**EXERCISE DESCRIPTION:**
For the entries below, print exactly the lines between the line holding "# Nanobody designs" and the line holding "We start with", inclusive, and nothing else.

Stored data:
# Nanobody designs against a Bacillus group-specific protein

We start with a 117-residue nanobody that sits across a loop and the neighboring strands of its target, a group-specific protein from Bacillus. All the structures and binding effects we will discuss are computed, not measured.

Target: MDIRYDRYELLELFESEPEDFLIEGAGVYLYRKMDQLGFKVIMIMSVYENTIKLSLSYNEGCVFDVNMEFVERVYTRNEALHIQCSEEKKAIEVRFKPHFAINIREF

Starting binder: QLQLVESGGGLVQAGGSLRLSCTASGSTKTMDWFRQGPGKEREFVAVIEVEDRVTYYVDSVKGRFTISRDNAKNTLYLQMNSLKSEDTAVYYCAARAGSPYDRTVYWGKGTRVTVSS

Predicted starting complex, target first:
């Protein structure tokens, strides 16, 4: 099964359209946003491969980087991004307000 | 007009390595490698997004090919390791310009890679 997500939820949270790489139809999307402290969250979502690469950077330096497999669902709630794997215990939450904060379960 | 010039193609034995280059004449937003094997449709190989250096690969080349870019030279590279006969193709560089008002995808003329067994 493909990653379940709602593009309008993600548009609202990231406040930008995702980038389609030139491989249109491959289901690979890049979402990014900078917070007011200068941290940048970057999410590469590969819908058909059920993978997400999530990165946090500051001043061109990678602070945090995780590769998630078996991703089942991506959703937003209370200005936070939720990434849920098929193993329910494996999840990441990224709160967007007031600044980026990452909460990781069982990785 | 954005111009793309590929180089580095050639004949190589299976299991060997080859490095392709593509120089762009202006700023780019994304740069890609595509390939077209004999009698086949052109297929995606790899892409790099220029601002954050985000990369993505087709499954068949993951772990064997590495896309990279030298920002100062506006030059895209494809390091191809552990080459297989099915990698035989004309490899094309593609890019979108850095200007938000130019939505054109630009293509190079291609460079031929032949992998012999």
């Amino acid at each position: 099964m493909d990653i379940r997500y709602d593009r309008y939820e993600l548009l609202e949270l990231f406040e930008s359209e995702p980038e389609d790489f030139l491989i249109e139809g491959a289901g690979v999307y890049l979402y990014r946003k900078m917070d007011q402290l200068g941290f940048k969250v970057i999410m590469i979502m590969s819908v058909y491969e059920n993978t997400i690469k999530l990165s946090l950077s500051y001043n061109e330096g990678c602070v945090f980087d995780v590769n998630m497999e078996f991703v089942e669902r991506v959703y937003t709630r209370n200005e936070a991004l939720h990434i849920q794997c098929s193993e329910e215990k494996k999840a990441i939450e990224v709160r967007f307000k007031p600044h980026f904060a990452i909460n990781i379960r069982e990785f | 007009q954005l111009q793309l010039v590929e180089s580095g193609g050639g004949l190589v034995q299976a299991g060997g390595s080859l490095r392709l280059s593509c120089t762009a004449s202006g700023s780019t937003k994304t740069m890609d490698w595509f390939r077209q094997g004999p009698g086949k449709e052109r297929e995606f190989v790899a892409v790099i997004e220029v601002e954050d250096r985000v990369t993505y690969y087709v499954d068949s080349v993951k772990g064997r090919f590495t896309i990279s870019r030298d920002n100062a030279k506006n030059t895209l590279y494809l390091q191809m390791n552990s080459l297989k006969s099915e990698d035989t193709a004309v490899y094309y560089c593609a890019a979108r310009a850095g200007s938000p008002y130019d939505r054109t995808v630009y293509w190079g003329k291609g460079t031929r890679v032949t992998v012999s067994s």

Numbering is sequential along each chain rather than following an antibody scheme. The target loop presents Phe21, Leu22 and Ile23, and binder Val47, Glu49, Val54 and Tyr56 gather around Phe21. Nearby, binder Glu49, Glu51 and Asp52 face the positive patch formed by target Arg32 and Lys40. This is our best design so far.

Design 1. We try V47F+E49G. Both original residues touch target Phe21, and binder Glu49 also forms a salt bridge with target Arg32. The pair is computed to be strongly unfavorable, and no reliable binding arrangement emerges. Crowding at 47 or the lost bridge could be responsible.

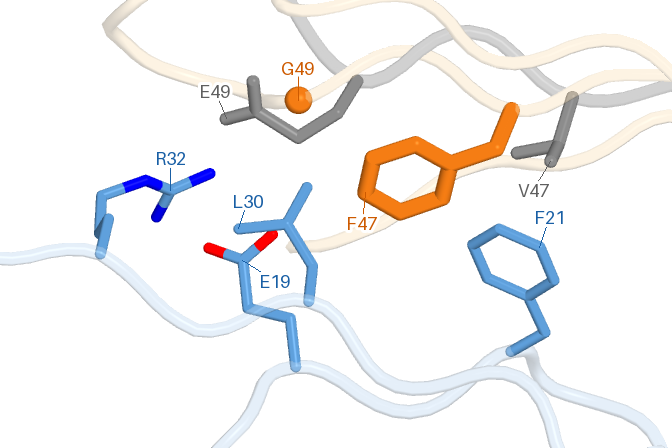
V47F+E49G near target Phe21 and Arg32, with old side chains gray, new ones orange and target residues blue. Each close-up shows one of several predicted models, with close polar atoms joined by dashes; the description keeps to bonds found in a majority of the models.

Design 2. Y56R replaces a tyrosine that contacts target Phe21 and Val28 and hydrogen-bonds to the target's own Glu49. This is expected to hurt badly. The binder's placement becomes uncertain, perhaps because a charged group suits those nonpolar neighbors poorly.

* * *

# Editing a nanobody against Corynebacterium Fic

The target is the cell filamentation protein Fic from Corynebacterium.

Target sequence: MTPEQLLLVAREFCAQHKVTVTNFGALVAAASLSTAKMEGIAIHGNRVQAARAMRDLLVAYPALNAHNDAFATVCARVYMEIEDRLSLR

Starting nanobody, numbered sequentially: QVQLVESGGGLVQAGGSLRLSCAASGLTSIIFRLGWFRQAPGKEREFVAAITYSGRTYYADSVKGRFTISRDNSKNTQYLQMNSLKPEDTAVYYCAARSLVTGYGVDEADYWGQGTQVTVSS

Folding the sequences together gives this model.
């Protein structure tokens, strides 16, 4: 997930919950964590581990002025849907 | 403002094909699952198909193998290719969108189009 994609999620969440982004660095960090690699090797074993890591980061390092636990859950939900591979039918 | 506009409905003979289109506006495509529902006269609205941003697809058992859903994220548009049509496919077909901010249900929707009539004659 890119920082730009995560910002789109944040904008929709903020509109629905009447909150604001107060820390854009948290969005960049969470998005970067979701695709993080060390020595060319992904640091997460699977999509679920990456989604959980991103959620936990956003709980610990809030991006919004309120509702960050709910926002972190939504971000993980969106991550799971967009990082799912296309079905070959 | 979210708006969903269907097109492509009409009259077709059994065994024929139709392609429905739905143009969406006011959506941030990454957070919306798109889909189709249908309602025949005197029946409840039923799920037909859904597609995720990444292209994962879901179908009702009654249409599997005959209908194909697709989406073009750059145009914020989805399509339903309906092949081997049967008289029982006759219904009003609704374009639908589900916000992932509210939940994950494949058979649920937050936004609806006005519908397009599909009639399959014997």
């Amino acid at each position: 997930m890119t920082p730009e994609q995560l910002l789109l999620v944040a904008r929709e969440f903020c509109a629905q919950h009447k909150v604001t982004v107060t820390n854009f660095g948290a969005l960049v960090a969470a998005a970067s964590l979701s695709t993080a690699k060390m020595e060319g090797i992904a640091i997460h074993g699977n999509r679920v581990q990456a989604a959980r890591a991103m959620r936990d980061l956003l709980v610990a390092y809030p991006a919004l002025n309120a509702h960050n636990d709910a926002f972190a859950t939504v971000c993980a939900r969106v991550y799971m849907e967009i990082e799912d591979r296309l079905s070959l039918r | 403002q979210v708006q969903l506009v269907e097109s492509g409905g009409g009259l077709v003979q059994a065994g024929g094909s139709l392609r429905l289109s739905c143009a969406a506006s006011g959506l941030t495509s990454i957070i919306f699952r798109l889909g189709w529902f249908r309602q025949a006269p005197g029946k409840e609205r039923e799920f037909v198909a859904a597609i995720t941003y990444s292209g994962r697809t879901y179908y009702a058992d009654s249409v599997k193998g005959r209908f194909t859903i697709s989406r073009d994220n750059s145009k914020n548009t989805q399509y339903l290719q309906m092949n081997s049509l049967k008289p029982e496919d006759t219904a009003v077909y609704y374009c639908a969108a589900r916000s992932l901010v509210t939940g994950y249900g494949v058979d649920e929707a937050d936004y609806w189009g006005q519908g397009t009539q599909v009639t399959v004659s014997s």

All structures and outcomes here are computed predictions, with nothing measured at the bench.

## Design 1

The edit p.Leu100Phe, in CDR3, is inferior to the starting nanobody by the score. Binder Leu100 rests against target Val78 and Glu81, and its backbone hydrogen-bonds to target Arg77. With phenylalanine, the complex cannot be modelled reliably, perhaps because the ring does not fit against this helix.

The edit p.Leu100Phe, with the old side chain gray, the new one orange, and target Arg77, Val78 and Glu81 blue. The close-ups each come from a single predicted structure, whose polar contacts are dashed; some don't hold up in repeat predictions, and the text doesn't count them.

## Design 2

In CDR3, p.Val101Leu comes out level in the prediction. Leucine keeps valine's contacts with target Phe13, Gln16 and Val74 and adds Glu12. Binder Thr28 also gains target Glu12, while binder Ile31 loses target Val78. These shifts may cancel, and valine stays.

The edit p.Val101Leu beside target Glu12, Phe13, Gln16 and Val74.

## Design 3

**EXERCISE ANSWER:**
# Nanobody designs against a Bacillus group-specific protein

We start with a 117-residue nanobody that sits across a loop and the neighboring strands of its target, a group-specific protein from Bacillus. All the structures and binding effects we will discuss are computed, not measured.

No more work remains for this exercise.